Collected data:
-------
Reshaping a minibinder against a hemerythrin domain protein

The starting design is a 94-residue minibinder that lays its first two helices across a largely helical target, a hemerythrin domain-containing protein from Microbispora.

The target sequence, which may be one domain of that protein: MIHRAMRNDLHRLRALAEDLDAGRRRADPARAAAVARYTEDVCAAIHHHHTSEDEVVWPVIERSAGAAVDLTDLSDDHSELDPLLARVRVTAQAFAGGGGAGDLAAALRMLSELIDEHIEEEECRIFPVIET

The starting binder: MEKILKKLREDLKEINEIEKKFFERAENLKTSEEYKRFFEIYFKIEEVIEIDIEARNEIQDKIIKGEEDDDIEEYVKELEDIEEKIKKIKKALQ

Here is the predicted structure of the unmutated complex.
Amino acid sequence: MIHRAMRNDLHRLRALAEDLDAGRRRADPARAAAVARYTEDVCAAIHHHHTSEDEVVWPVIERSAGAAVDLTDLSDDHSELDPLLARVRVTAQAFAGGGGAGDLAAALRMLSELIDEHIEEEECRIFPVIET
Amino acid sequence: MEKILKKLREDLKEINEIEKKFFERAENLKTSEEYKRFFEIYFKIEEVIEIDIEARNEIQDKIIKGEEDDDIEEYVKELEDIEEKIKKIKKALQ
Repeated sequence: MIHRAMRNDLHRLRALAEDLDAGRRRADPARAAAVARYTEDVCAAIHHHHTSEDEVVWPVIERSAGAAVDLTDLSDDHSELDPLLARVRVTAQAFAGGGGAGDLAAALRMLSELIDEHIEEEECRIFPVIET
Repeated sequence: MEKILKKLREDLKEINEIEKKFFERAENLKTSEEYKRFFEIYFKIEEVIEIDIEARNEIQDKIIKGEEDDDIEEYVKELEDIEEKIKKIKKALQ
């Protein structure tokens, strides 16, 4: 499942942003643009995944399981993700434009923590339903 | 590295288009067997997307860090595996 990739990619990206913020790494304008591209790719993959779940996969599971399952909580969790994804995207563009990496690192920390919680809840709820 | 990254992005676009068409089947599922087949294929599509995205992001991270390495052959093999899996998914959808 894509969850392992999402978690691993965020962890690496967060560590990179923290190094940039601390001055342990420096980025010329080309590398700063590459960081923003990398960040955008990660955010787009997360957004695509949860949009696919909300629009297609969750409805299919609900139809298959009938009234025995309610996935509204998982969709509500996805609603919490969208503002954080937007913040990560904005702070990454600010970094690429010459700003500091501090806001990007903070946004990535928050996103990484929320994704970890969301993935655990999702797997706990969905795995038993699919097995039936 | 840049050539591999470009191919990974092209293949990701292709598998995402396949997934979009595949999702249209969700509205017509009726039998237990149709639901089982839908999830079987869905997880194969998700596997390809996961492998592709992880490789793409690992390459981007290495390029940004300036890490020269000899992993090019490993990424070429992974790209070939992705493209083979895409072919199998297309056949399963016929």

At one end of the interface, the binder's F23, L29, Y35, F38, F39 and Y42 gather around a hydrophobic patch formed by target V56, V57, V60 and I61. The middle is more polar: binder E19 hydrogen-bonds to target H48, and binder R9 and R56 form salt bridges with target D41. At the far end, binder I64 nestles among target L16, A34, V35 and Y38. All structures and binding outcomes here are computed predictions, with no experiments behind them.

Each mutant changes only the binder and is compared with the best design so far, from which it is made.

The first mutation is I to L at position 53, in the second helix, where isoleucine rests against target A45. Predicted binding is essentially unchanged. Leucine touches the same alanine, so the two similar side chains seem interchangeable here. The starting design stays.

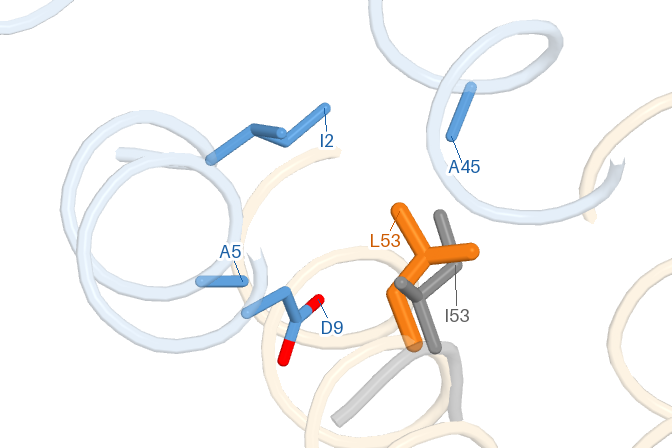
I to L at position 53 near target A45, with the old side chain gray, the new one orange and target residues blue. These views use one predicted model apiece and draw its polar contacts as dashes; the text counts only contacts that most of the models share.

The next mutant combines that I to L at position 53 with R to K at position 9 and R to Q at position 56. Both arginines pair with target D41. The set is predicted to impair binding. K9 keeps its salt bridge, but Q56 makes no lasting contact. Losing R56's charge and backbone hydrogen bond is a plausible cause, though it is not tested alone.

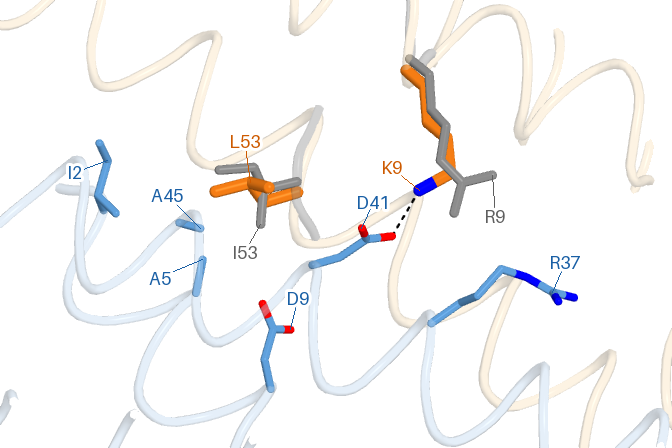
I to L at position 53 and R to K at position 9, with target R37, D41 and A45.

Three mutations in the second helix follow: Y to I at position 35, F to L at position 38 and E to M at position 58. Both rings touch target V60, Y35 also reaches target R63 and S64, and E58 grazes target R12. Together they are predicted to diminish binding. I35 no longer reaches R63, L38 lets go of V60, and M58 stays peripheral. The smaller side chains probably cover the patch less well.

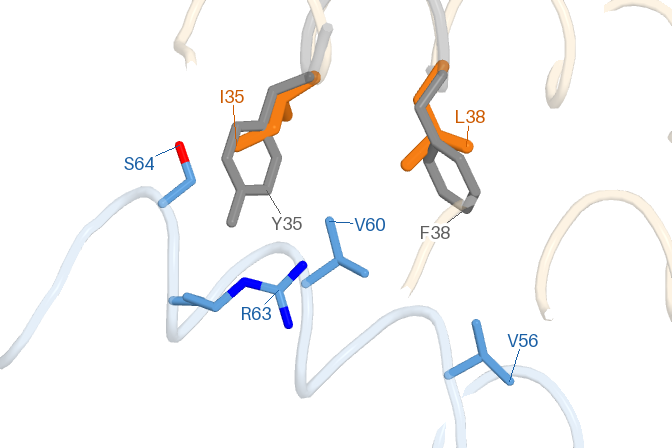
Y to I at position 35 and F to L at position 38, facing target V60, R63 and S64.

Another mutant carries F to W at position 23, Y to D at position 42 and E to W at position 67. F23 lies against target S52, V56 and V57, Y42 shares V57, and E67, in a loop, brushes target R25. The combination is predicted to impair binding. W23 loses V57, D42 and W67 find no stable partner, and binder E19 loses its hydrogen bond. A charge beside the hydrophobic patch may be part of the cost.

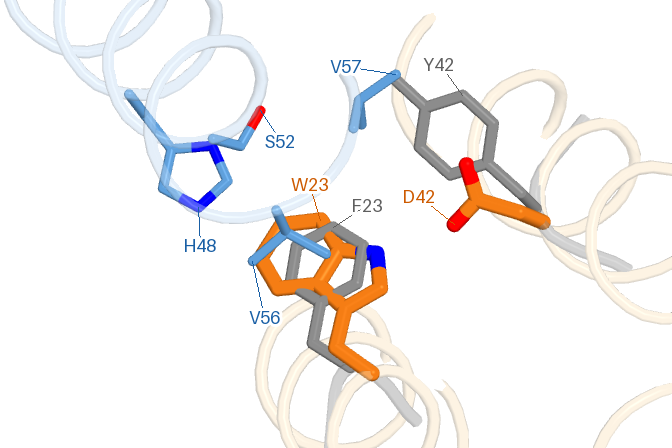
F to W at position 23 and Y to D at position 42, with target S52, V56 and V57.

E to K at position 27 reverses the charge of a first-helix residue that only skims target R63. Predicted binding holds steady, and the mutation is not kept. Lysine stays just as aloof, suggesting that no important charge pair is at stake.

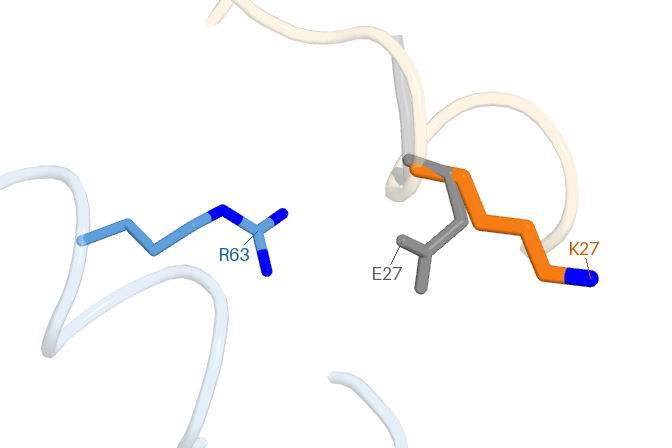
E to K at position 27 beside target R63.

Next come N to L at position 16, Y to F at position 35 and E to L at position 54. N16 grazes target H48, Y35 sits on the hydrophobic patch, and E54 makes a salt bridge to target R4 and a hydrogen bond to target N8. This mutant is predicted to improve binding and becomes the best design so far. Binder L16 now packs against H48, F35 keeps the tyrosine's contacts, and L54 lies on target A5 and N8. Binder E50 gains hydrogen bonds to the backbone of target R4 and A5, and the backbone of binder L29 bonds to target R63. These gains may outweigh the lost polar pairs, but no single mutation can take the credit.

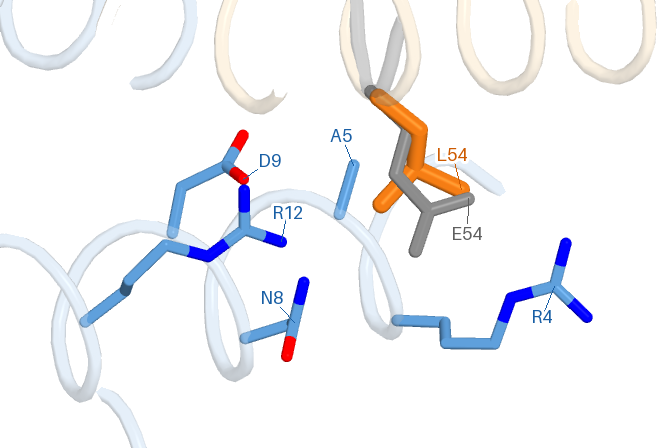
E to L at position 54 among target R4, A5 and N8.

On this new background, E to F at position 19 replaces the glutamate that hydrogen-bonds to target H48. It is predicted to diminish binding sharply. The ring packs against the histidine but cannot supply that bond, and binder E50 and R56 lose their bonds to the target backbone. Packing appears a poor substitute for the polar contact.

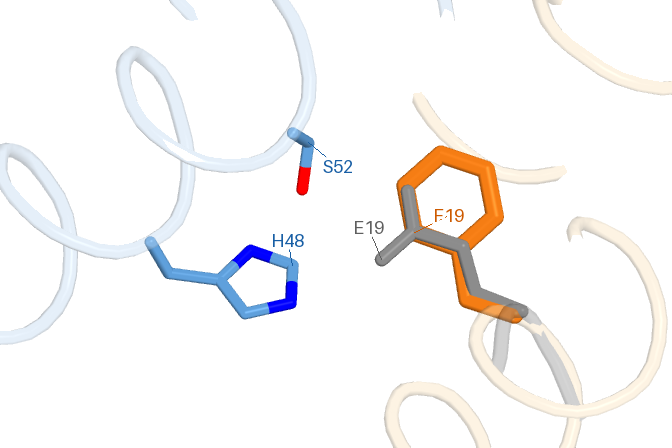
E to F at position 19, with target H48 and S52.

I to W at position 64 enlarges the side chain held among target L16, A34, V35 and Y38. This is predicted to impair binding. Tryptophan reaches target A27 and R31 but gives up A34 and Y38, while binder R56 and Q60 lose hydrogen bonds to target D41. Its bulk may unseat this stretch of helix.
-------
TRY IT: Retrieve each line from the records above where the word "polar" occurs.

EXERCISE OUTPUT:
At one end of the interface, the binder's F23, L29, Y35, F38, F39 and Y42 gather around a hydrophobic patch formed by target V56, V57, V60 and I61. The middle is more polar: binder E19 hydrogen-bonds to target H48, and binder R9 and R56 form salt bridges with target D41. At the far end, binder I64 nestles among target L16, A34, V35 and Y38. All structures and binding outcomes here are computed predictions, with no experiments behind them.
I to L at position 53 near target A45, with the old side chain gray, the new one orange and target residues blue. These views use one predicted model apiece and draw its polar contacts as dashes; the text counts only contacts that most of the models share.
Next come N to L at position 16, Y to F at position 35 and E to L at position 54. N16 grazes target H48, Y35 sits on the hydrophobic patch, and E54 makes a salt bridge to target R4 and a hydrogen bond to target N8. This mutant is predicted to improve binding and becomes the best design so far. Binder L16 now packs against H48, F35 keeps the tyrosine's contacts, and L54 lies on target A5 and N8. Binder E50 gains hydrogen bonds to the backbone of target R4 and A5, and the backbone of binder L29 bonds to target R63. These gains may outweigh the lost polar pairs, but no single mutation can take the credit.
On this new background, E to F at position 19 replaces the glutamate that hydrogen-bonds to target H48. It is predicted to diminish binding sharply. The ring packs against the histidine but cannot supply that bond, and binder E50 and R56 lose their bonds to the target backbone. Packing appears a poor substitute for the polar contact.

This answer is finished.